== MATERIAL SHOWN ==

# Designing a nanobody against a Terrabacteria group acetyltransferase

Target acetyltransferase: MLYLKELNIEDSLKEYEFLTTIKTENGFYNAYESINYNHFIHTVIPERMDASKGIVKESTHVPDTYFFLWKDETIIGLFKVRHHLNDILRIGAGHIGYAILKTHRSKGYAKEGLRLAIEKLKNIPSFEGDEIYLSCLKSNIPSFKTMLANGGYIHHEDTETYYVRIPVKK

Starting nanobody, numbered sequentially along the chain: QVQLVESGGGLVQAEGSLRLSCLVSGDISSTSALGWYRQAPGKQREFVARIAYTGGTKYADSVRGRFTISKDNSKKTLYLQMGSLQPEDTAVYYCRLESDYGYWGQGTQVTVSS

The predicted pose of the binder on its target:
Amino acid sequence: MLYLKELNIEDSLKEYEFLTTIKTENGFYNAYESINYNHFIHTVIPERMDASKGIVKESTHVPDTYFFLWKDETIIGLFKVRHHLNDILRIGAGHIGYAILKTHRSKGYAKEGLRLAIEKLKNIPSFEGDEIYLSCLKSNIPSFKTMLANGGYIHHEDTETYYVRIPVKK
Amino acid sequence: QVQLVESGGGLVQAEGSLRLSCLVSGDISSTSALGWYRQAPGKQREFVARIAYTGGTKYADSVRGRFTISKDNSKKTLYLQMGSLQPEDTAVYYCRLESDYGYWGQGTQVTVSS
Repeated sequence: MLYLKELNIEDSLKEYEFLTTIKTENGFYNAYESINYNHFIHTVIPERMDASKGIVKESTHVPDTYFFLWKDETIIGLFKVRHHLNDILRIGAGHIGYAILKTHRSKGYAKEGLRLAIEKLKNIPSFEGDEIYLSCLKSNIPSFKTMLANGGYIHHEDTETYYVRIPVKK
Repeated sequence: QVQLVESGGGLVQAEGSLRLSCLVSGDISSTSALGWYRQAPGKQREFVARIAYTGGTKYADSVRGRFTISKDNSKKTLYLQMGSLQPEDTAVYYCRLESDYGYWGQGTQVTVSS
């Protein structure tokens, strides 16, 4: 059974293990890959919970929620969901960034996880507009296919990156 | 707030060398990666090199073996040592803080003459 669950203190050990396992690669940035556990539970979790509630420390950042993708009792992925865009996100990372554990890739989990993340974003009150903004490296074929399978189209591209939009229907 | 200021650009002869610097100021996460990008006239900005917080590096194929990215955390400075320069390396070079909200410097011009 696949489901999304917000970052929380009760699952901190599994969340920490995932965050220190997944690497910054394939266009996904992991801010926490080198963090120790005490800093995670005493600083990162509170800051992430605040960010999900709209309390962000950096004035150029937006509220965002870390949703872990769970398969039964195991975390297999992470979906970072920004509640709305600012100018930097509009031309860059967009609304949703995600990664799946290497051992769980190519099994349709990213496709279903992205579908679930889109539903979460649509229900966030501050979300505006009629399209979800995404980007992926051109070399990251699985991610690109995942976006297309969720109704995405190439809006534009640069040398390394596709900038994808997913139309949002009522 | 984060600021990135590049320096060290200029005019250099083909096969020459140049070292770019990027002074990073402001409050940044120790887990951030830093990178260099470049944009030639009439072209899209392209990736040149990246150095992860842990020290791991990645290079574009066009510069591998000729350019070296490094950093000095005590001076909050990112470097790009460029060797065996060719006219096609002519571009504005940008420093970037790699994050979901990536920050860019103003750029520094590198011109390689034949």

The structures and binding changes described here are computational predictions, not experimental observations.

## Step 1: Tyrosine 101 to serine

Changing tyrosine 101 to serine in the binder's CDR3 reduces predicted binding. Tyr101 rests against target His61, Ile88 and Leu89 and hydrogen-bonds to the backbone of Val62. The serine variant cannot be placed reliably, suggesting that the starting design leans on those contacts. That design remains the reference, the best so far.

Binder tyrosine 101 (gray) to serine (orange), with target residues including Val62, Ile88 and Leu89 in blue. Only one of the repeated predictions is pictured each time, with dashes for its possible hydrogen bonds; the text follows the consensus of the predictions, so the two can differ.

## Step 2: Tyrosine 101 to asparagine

===

> WHAT YOU NEED TO DO
Copy out each line of the records above that includes "bonds".

> FINISHED EXERCISE
Changing tyrosine 101 to serine in the binder's CDR3 reduces predicted binding. Tyr101 rests against target His61, Ile88 and Leu89 and hydrogen-bonds to the backbone of Val62. The serine variant cannot be placed reliably, suggesting that the starting design leans on those contacts. That design remains the reference, the best so far.
Binder tyrosine 101 (gray) to serine (orange), with target residues including Val62, Ile88 and Leu89 in blue. Only one of the repeated predictions is pictured each time, with dashes for its possible hydrogen bonds; the text follows the consensus of the predictions, so the two can differ.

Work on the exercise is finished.